# Exercise
An exact copy of the lines from the one containing "Phenylalanine in place of Leu17, near" through the end of the material is all that is wanted; transcribe only those.

*** Records provided ***

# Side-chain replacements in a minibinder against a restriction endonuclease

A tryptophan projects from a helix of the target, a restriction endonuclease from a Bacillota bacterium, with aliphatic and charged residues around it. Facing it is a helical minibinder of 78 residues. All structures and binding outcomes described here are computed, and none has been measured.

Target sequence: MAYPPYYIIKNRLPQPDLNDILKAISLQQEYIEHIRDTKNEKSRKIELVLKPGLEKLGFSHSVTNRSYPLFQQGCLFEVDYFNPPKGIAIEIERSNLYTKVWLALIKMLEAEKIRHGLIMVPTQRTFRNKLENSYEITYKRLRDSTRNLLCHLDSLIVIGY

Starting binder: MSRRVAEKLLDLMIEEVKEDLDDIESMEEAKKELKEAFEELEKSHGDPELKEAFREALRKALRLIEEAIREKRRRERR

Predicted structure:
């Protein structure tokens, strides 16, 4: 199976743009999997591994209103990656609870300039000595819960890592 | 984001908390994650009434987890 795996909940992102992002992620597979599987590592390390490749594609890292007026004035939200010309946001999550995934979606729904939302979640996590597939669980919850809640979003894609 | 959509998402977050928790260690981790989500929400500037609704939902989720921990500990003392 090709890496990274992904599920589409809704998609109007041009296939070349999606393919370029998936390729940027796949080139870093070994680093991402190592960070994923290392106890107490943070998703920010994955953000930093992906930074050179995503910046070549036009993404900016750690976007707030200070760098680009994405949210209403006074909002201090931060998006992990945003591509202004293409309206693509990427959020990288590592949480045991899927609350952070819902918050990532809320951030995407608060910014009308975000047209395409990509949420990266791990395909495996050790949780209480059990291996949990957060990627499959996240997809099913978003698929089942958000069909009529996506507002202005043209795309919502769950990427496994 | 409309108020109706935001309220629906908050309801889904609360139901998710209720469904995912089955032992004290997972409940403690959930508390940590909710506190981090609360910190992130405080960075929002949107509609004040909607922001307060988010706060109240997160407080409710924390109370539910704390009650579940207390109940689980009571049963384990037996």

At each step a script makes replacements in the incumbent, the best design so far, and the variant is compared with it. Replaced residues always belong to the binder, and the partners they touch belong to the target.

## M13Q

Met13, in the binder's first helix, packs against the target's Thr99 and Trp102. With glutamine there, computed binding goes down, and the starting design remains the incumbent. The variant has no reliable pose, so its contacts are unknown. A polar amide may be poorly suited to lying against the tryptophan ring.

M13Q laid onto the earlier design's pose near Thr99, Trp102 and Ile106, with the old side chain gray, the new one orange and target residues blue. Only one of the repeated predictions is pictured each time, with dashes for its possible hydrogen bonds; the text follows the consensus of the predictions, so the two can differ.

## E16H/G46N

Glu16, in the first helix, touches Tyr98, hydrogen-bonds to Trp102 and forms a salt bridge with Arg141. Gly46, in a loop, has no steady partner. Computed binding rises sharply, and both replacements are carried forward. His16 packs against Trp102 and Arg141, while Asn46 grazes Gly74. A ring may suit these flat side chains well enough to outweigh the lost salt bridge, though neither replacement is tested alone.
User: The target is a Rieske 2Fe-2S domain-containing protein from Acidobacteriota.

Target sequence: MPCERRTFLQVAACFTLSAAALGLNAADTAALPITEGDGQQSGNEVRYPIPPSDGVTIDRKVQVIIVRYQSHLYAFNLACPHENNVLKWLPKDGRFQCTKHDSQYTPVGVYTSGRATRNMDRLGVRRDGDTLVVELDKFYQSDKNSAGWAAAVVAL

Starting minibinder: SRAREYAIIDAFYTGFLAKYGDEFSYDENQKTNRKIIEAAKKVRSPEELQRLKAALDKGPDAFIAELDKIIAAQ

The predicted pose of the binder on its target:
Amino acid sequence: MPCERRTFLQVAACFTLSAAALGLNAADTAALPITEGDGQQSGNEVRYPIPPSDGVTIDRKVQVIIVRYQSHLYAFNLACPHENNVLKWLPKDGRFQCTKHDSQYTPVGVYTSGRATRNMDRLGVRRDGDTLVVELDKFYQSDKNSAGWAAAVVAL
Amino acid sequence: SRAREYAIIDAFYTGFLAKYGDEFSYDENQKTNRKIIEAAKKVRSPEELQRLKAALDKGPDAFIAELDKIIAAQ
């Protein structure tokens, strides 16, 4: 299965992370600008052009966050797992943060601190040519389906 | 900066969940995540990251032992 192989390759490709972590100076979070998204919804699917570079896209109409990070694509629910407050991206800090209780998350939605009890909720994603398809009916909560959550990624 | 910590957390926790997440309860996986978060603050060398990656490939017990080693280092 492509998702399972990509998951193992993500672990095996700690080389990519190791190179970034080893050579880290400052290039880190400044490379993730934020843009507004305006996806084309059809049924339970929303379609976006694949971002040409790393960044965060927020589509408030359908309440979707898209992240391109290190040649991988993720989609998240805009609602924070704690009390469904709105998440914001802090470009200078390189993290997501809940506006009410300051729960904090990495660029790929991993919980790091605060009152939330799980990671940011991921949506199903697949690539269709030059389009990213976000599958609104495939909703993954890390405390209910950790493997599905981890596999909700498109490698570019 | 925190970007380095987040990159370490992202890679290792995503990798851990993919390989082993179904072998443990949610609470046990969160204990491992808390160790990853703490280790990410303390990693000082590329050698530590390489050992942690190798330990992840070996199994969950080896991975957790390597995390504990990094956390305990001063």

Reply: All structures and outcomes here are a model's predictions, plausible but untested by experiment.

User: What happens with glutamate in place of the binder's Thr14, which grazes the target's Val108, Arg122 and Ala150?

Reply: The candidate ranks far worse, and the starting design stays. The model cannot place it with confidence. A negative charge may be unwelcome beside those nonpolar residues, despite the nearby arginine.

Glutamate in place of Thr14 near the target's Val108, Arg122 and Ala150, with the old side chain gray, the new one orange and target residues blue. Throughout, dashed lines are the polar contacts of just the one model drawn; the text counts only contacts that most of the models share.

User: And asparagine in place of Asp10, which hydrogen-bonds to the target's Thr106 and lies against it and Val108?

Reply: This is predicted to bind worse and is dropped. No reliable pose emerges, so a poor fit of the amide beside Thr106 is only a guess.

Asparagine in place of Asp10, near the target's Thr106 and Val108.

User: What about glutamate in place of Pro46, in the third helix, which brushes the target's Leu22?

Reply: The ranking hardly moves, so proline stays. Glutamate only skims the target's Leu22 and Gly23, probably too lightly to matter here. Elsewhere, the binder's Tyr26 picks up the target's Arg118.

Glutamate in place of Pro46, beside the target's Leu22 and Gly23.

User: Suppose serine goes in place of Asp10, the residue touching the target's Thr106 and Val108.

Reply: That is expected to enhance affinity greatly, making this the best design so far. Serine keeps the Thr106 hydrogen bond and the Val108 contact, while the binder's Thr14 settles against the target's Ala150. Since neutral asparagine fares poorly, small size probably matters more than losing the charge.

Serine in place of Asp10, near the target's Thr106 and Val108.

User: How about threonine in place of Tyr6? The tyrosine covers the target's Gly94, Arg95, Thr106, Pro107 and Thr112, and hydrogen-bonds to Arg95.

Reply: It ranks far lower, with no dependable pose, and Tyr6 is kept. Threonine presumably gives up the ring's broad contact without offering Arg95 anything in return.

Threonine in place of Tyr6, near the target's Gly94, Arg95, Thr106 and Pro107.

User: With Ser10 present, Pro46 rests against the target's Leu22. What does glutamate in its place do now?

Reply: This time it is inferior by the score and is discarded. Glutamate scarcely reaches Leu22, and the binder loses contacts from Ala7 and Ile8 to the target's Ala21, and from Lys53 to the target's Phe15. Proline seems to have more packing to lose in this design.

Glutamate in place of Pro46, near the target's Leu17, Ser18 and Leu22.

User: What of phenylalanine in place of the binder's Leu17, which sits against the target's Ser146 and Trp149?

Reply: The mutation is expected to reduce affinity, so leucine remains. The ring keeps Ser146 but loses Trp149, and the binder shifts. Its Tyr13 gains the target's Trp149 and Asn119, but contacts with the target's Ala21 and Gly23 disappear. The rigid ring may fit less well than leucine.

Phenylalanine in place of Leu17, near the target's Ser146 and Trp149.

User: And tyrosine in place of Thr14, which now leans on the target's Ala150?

*** End of Records provided ***

# Task output
Phenylalanine in place of Leu17, near the target's Ser146 and Trp149.

User: And tyrosine in place of Thr14, which now leans on the target's Ala150?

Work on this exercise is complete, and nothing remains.